* [DATASET RECORDS]
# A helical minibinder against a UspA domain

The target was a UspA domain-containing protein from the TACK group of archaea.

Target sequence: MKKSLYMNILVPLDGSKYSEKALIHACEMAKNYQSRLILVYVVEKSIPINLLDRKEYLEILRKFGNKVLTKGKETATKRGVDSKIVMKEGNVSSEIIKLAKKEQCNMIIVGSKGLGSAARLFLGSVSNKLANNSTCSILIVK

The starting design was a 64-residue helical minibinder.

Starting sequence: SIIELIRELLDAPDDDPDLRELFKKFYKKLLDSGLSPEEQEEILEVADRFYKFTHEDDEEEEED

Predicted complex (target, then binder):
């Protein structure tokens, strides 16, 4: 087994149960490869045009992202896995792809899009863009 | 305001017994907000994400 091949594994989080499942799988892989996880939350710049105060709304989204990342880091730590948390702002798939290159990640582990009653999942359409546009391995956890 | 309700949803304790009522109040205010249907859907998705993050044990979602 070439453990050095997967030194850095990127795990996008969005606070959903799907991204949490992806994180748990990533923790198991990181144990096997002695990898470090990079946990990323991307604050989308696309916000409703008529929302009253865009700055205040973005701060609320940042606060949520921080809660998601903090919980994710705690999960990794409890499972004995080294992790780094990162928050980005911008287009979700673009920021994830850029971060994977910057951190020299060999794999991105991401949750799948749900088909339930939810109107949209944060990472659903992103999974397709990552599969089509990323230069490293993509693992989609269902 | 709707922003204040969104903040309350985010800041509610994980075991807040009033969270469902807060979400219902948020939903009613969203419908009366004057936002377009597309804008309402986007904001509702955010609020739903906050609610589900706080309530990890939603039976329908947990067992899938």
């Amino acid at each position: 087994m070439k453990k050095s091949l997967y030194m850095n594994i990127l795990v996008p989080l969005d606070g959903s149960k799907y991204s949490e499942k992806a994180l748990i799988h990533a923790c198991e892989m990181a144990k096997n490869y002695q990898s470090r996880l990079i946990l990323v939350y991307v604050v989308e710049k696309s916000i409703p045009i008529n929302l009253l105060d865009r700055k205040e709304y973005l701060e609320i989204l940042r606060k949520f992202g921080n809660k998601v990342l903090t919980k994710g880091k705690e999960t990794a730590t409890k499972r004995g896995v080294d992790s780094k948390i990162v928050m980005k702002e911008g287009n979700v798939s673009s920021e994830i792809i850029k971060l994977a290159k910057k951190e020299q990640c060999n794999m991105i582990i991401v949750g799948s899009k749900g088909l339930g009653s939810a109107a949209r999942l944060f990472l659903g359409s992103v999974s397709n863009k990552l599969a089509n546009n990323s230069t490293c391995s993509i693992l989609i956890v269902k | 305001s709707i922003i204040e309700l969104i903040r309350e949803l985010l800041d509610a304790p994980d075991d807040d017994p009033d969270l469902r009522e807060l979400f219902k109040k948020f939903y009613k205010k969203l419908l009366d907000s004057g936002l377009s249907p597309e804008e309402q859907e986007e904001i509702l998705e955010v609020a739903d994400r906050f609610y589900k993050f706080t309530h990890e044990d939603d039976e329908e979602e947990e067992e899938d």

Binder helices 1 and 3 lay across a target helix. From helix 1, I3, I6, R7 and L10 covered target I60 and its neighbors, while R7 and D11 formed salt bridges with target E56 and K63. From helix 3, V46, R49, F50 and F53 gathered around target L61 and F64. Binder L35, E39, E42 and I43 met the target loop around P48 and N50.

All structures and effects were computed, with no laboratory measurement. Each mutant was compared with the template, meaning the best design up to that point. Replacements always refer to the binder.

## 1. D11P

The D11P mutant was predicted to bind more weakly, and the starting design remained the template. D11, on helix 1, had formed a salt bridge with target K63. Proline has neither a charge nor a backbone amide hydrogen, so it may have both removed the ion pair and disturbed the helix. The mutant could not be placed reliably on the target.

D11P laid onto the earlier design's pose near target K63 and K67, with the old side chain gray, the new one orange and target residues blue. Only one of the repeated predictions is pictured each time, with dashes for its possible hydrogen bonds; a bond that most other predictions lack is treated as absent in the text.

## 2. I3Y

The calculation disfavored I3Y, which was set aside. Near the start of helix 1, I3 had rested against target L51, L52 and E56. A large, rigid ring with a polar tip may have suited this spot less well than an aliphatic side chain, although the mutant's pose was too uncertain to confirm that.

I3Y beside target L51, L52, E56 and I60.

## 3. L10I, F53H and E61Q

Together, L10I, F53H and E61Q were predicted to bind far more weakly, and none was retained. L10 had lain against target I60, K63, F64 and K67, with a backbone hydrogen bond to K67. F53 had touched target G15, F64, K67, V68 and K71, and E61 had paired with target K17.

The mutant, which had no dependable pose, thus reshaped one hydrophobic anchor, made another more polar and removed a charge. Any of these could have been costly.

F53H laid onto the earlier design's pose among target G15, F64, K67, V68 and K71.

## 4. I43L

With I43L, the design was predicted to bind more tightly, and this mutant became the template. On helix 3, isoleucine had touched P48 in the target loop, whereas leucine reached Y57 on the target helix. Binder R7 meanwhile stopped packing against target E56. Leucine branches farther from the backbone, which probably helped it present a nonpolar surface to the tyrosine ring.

* [YOUR INSTRUCTIONS] Please output the lines of the listing above that fall in the stretch from the one with "The target was" through the one with "structure tokens, strides", exactly and only those.

* [REPLY TO THE TASK]
The target was a UspA domain-containing protein from the TACK group of archaea.

Target sequence: MKKSLYMNILVPLDGSKYSEKALIHACEMAKNYQSRLILVYVVEKSIPINLLDRKEYLEILRKFGNKVLTKGKETATKRGVDSKIVMKEGNVSSEIIKLAKKEQCNMIIVGSKGLGSAARLFLGSVSNKLANNSTCSILIVK

The starting design was a 64-residue helical minibinder.

Starting sequence: SIIELIRELLDAPDDDPDLRELFKKFYKKLLDSGLSPEEQEEILEVADRFYKFTHEDDEEEEED

Predicted complex (target, then binder):
């Protein structure tokens, strides 16, 4: 087994149960490869045009992202896995792809899009863009 | 305001017994907000994400 091949594994989080499942799988892989996880939350710049105060709304989204990342880091730590948390702002798939290159990640582990009653999942359409546009391995956890 | 309700949803304790009522109040205010249907859907998705993050044990979602 070439453990050095997967030194850095990127795990996008969005606070959903799907991204949490992806994180748990990533923790198991990181144990096997002695990898470090990079946990990323991307604050989308696309916000409703008529929302009253865009700055205040973005701060609320940042606060949520921080809660998601903090919980994710705690999960990794409890499972004995080294992790780094990162928050980005911008287009979700673009920021994830850029971060994977910057951190020299060999794999991105991401949750799948749900088909339930939810109107949209944060990472659903992103999974397709990552599969089509990323230069490293993509693992989609269902 | 709707922003204040969104903040309350985010800041509610994980075991807040009033969270469902807060979400219902948020939903009613969203419908009366004057936002377009597309804008309402986007904001509702955010609020739903906050609610589900706080309530990890939603039976329908947990067992899938």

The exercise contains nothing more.